Zarael mengangguk singkat. Ia sempat berpikir jikalau Nalitha sengaja mengabaikan pertanyaannya. Ah, sudahlah. Itu tak terkesan penting juga. Zarael tak perlu repot - repot merasa diabaikan. Sejak malam ini, belajar bersama di rumah Nalitha sudah menjadi rutinitas dua orang itu. Tapi berbeda kali ini. Zarael mengajak Nalitha untuk datang ke rumahnya. Supaya gadis itu mengenak keluarga Zarael. Sebenarnya Zarael juga berharap dapat mengenal keluarga gadis itu. Namun, sampai sejauh ini pun keluarga Nalitha tak pernah berkunjung menjenguk gadis itu. Bahkan Nalitha terlihat biasa saja. Zarael berprasangka kalau Nalitha gadis mandiri yang bisa hidup sendiri tanpa kerabat terdekatnya.
Minggu akhir pekan ini, Ibu Zarael mengajak Nalitha untuk berbelanja sama dengannya ke pasar. Semenjak ajakan Zarael kemarin, Sisilia dan Nalitha terlihat dekat bak ibu dan anak perempuan. Olivier pun sama. Ia sering mengundang Nalitha makan malam bersama dengan keluarganya. Mereka benar - benar sudah akrab. Zarael senang bukan kepalang. Ini adalah salah satu upaya agar Nalitha tak merasa kesepian.
Di tengah perjalanan, motor yang dikendarai oleh Nalitha disenggol oleh sebuah mobil. Secara sengaja. Alhasil mereka kehilangan keseimbangan dan jatuh. Sialnya, saat Sisilia yang dibonceng oleh Nalitha terjatuh duluan, wanita itu langsung digilas oleh sebuah truk. Nalitha secara refleks menjerit kuat. Sekujur tubuhnya bergetar hebat. Melihat tubuh Sisilia dibanjiri penuh darah. Semua warga yang menyaksikan heboh dan bergegas membawa Sisilia ke rumah sakit. Nalitha mengabaikan luka berat di kepala dan kakinya. Itu tak ada apa - apanya dibandingkan ketakutannya pada kondisi Sisilia. Wanita itu masuk ruang UGD ( Unit Gawat Darurat).
Keluarga Sisilia datang. Zarael di sana. Menatap nanar pintu ruangan di mana ibunya berjuang menentukan garis kehidupannya.

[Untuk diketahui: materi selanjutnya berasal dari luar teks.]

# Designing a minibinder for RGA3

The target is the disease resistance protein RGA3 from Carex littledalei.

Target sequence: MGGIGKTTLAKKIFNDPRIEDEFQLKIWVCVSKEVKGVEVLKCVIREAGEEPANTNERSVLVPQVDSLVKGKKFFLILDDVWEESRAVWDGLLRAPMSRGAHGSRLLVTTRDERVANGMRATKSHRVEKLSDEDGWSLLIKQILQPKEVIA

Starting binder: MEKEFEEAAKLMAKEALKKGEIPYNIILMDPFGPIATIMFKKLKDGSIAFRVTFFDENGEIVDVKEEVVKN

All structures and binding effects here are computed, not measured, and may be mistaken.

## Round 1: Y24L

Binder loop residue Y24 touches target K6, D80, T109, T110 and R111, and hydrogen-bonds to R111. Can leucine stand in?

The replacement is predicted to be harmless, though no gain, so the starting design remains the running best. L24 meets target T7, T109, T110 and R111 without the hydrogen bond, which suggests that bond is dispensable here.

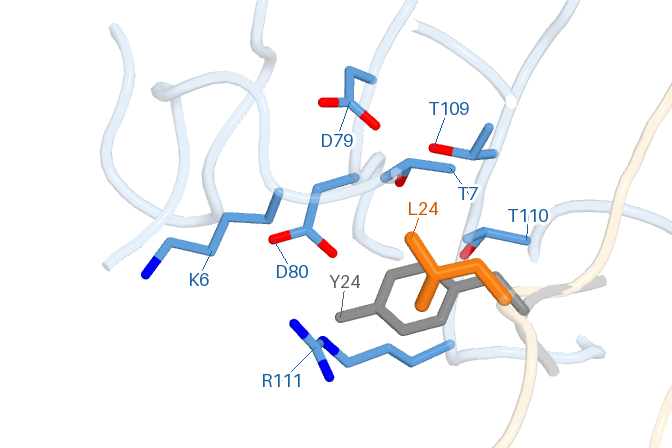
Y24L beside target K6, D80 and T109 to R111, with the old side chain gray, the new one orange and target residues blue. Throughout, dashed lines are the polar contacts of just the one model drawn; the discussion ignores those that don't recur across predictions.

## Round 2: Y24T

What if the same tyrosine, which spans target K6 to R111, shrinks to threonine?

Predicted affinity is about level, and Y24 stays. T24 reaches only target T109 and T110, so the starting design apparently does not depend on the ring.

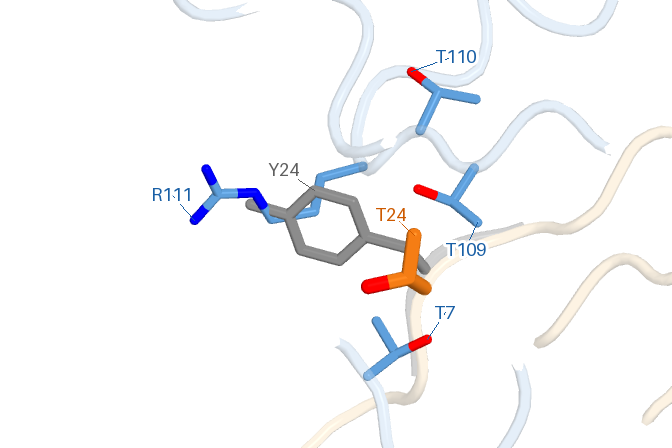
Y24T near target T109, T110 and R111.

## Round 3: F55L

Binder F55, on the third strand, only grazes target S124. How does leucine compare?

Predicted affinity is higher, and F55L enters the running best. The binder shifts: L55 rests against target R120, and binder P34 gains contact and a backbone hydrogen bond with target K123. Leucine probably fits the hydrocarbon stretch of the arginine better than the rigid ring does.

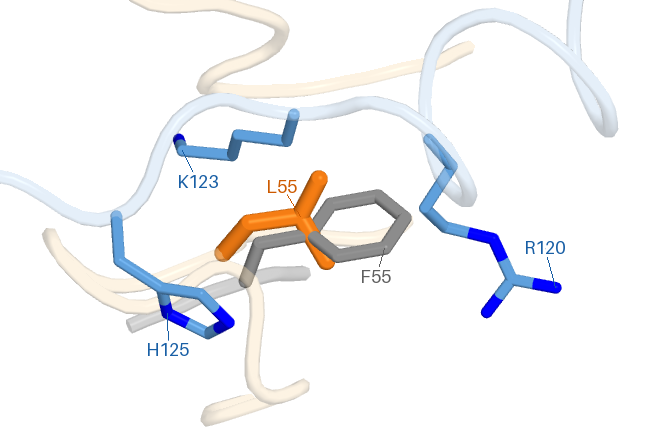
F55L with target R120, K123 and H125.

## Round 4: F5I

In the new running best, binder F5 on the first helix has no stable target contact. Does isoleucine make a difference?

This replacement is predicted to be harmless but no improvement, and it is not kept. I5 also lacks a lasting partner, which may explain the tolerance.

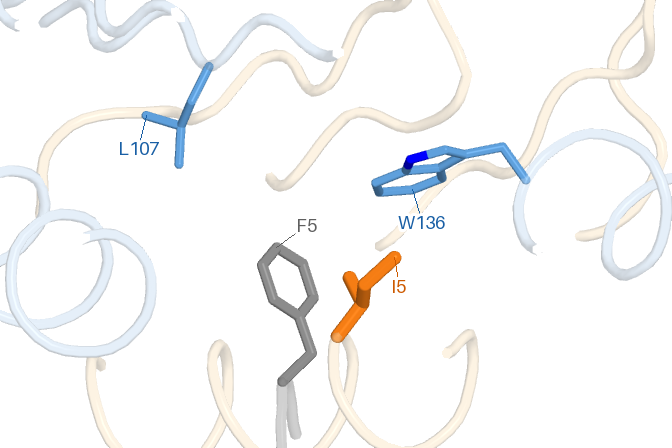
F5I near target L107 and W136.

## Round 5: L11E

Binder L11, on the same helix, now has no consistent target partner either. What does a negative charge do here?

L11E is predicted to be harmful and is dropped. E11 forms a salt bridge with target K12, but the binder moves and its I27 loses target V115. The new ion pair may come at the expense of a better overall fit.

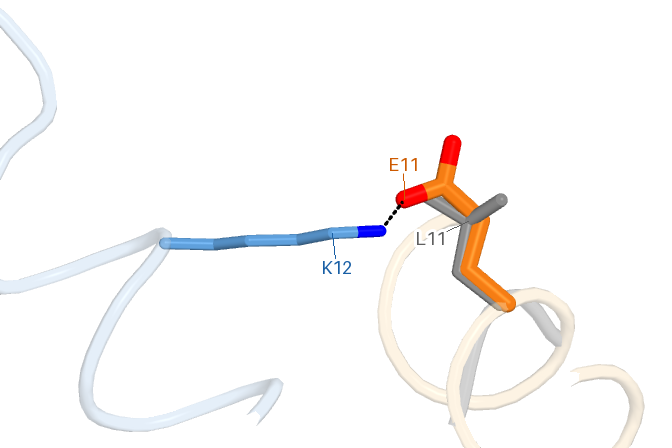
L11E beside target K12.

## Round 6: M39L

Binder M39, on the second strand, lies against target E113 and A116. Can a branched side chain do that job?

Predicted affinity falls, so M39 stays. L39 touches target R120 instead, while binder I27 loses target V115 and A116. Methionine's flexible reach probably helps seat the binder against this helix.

Kemudian kepalanya menoleh ke arah Nalitha. Gadis itu duduk menunduk. Zarael datang, "Inii semua gara - gara kamu!! Seandainya sedari awal kamu setuju aku yang antar Ibu dan kamu ke pasar. Ini pasti nggak akan terjadi, sialan!!" bentaknya di depan muka Nalitha.

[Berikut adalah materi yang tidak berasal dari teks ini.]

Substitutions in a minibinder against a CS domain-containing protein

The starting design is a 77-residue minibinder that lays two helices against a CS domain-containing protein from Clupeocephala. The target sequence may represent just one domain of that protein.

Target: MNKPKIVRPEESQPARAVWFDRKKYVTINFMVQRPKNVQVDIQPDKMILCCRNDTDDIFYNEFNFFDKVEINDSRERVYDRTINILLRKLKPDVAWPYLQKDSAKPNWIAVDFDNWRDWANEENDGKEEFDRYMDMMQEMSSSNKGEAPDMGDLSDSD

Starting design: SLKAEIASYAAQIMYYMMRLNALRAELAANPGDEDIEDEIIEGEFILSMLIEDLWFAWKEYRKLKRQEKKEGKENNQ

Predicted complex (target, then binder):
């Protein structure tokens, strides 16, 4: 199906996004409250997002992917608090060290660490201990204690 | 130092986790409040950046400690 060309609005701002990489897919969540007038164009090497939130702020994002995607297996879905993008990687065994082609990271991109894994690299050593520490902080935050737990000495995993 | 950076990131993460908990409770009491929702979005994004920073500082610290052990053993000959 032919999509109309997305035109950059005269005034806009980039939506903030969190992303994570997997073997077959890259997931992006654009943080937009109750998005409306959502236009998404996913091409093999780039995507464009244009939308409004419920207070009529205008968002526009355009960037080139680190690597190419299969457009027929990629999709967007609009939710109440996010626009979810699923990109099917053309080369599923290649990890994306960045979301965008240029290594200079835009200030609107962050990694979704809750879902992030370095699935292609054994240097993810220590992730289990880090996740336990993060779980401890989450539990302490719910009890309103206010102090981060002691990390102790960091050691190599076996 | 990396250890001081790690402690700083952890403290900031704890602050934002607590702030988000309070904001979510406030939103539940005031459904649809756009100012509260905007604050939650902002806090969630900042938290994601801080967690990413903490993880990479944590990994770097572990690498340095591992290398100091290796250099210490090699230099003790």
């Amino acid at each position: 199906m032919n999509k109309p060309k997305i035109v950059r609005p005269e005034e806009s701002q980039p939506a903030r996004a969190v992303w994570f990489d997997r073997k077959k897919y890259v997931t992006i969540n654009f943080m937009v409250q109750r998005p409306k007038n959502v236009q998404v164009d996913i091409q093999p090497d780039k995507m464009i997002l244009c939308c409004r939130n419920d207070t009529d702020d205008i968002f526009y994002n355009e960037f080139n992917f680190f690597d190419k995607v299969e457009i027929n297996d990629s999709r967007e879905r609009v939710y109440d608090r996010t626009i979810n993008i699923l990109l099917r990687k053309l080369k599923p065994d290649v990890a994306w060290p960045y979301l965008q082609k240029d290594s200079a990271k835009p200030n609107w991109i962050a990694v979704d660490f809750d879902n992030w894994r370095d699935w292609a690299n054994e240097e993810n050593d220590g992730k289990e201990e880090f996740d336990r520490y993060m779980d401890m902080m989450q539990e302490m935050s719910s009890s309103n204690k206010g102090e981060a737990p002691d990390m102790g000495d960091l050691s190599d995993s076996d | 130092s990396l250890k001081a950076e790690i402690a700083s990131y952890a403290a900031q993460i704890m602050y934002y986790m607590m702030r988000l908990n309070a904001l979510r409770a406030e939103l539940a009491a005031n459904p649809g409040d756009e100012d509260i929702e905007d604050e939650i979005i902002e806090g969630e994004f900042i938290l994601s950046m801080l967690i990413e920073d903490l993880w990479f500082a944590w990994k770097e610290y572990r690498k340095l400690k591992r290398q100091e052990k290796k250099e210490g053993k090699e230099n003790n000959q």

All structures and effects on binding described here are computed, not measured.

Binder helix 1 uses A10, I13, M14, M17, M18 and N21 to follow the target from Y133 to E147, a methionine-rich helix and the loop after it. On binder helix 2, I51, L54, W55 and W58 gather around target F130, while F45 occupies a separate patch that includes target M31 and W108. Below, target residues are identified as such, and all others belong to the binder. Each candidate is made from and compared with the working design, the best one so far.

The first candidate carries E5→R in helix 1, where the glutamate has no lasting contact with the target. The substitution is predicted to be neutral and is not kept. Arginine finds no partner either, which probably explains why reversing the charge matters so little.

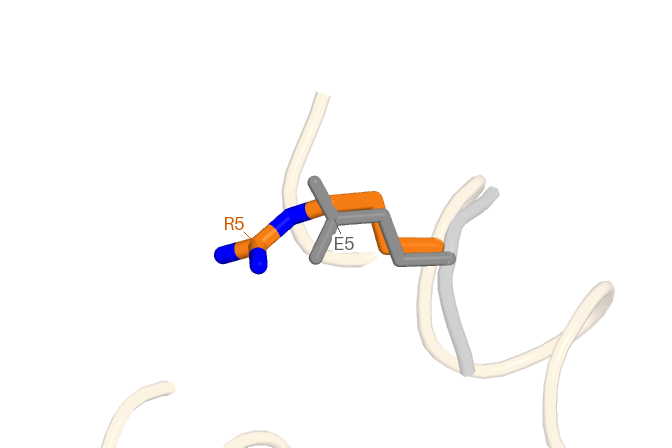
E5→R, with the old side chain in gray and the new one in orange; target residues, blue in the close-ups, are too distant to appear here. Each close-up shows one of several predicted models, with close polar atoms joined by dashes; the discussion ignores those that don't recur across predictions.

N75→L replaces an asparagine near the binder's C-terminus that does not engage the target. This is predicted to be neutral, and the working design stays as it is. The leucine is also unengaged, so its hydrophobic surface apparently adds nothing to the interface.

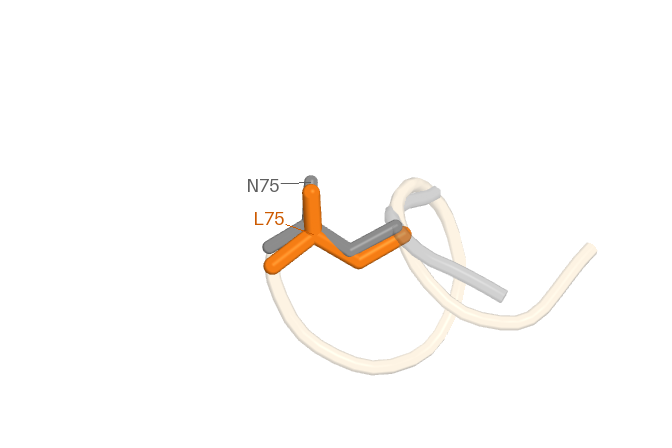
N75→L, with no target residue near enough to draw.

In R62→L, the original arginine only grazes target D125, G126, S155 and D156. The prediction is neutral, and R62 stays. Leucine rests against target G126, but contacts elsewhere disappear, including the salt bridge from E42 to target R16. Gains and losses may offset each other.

Nalitha tersentak kaget. Wajah Zarael benar - benar tak bersahabat. Dia bukan Zarael. Pemudah hangat yang Nalitha temui. "Zarael ... semua salahku. Maafkan aku ...," lirih Nalitha terisak.
Zarael pergi. Ia kecewa. Sebenarnya ini bukanlah kemauannya. Menyalahkan Nalitha di atas semua kecelakaan ini. Ia sadar. Nalitha juga terluka. Tapi emosi menguasai pemuda itu. Dan Nalitha menjadi sasaran kemarahannya. Sementara Olivier berdoa terus. Istri yang ia cintai pasti selamat, harapnya. Tiba - tiba pintu ruangan terbuka. Menampilkan sosok dokter yang sudah pasti membawa kabar. "Kami mohon maaf, Pak. Ibu Sisilia tak dapat diselamatkan," paparnya.
Petir menyambar ulu hati Olivier dan Zarael. Mereka berdua terjatuh. Kehilangan sosok wanita multi peran yang selalu ada untuk mereka berdua. Nalitha tak kalah shock. Ia mencap dirinya pembunuh atas kematian Sisilia. Lantas ia mendekati Olivier, berkata, "Om ...," gumamnya takut.
"Jangan pernah tunjukan wajahmu di hadapan saya maupun putra saya. Terhitung sejak hari ini," kata Olivier lugas. Lalu ia pergi membawa putranya. Meninggalkan Nalitha yang diselimuti rasa bersalah. Nalitha bingung. Ia takut. Hatinya trauma berat menjalani hari esok. Pandangan Zarael dan Olivier berubah padanya. Mereka telah membenci Nalitha. Sama seperti sikap keluarga Nalitha.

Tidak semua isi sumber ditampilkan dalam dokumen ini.